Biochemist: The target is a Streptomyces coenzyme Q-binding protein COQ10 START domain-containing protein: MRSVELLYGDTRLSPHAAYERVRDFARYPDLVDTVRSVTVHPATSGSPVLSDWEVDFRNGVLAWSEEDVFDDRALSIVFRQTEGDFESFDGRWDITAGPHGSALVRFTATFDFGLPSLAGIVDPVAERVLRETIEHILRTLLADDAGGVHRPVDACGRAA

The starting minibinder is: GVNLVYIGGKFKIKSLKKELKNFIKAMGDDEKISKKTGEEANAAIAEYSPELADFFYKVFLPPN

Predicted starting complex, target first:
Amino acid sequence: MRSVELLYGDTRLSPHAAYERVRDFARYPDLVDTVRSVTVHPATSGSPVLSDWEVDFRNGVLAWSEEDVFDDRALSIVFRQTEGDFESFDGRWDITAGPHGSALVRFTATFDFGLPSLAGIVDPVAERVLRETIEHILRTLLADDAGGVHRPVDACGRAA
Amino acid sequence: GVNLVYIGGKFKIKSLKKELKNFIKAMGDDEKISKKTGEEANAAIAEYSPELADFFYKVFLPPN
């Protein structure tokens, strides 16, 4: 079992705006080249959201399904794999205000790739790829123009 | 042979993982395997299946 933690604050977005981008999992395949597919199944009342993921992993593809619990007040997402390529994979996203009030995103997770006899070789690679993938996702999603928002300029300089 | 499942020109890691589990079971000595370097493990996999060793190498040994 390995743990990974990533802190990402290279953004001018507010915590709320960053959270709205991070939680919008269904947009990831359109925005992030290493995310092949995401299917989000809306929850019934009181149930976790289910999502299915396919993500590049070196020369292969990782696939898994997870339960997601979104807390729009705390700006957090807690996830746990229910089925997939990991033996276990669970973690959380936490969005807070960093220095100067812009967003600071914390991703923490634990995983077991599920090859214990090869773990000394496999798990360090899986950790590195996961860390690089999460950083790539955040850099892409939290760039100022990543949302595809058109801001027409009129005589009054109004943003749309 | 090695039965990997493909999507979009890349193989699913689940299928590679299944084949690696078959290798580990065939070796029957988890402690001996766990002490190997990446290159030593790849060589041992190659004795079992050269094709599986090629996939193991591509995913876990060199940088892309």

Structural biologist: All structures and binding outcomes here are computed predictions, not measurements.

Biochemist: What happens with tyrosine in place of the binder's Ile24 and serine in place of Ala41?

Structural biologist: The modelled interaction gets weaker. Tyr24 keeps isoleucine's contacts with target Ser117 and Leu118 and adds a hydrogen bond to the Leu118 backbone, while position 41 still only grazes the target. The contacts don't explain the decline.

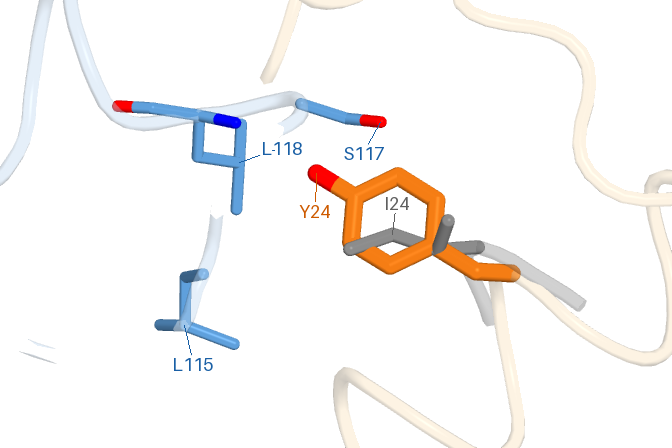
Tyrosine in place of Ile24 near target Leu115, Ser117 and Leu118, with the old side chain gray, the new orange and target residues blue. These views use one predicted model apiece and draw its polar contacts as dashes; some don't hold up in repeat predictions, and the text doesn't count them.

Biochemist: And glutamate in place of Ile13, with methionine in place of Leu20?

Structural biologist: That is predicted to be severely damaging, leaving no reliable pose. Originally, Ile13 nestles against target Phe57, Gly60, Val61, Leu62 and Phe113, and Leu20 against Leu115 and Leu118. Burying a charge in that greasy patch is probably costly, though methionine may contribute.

> What is expected
Copy all the entries above exactly as they stand, except for the pictures.

> Task response
Biochemist: The target is a Streptomyces coenzyme Q-binding protein COQ10 START domain-containing protein: MRSVELLYGDTRLSPHAAYERVRDFARYPDLVDTVRSVTVHPATSGSPVLSDWEVDFRNGVLAWSEEDVFDDRALSIVFRQTEGDFESFDGRWDITAGPHGSALVRFTATFDFGLPSLAGIVDPVAERVLRETIEHILRTLLADDAGGVHRPVDACGRAA

The starting minibinder is: GVNLVYIGGKFKIKSLKKELKNFIKAMGDDEKISKKTGEEANAAIAEYSPELADFFYKVFLPPN

Predicted starting complex, target first:
Amino acid sequence: MRSVELLYGDTRLSPHAAYERVRDFARYPDLVDTVRSVTVHPATSGSPVLSDWEVDFRNGVLAWSEEDVFDDRALSIVFRQTEGDFESFDGRWDITAGPHGSALVRFTATFDFGLPSLAGIVDPVAERVLRETIEHILRTLLADDAGGVHRPVDACGRAA
Amino acid sequence: GVNLVYIGGKFKIKSLKKELKNFIKAMGDDEKISKKTGEEANAAIAEYSPELADFFYKVFLPPN
């Protein structure tokens, strides 16, 4: 079992705006080249959201399904794999205000790739790829123009 | 042979993982395997299946 933690604050977005981008999992395949597919199944009342993921992993593809619990007040997402390529994979996203009030995103997770006899070789690679993938996702999603928002300029300089 | 499942020109890691589990079971000595370097493990996999060793190498040994 390995743990990974990533802190990402290279953004001018507010915590709320960053959270709205991070939680919008269904947009990831359109925005992030290493995310092949995401299917989000809306929850019934009181149930976790289910999502299915396919993500590049070196020369292969990782696939898994997870339960997601979104807390729009705390700006957090807690996830746990229910089925997939990991033996276990669970973690959380936490969005807070960093220095100067812009967003600071914390991703923490634990995983077991599920090859214990090869773990000394496999798990360090899986950790590195996961860390690089999460950083790539955040850099892409939290760039100022990543949302595809058109801001027409009129005589009054109004943003749309 | 090695039965990997493909999507979009890349193989699913689940299928590679299944084949690696078959290798580990065939070796029957988890402690001996766990002490190997990446290159030593790849060589041992190659004795079992050269094709599986090629996939193991591509995913876990060199940088892309």

Structural biologist: All structures and binding outcomes here are computed predictions, not measurements.

Biochemist: What happens with tyrosine in place of the binder's Ile24 and serine in place of Ala41?

Structural biologist: The modelled interaction gets weaker. Tyr24 keeps isoleucine's contacts with target Ser117 and Leu118 and adds a hydrogen bond to the Leu118 backbone, while position 41 still only grazes the target. The contacts don't explain the decline.

Tyrosine in place of Ile24 near target Leu115, Ser117 and Leu118, with the old side chain gray, the new orange and target residues blue. These views use one predicted model apiece and draw its polar contacts as dashes; some don't hold up in repeat predictions, and the text doesn't count them.

Biochemist: And glutamate in place of Ile13, with methionine in place of Leu20?

Structural biologist: That is predicted to be severely damaging, leaving no reliable pose. Originally, Ile13 nestles against target Phe57, Gly60, Val61, Leu62 and Phe113, and Leu20 against Leu115 and Leu118. Burying a charge in that greasy patch is probably costly, though methionine may contribute.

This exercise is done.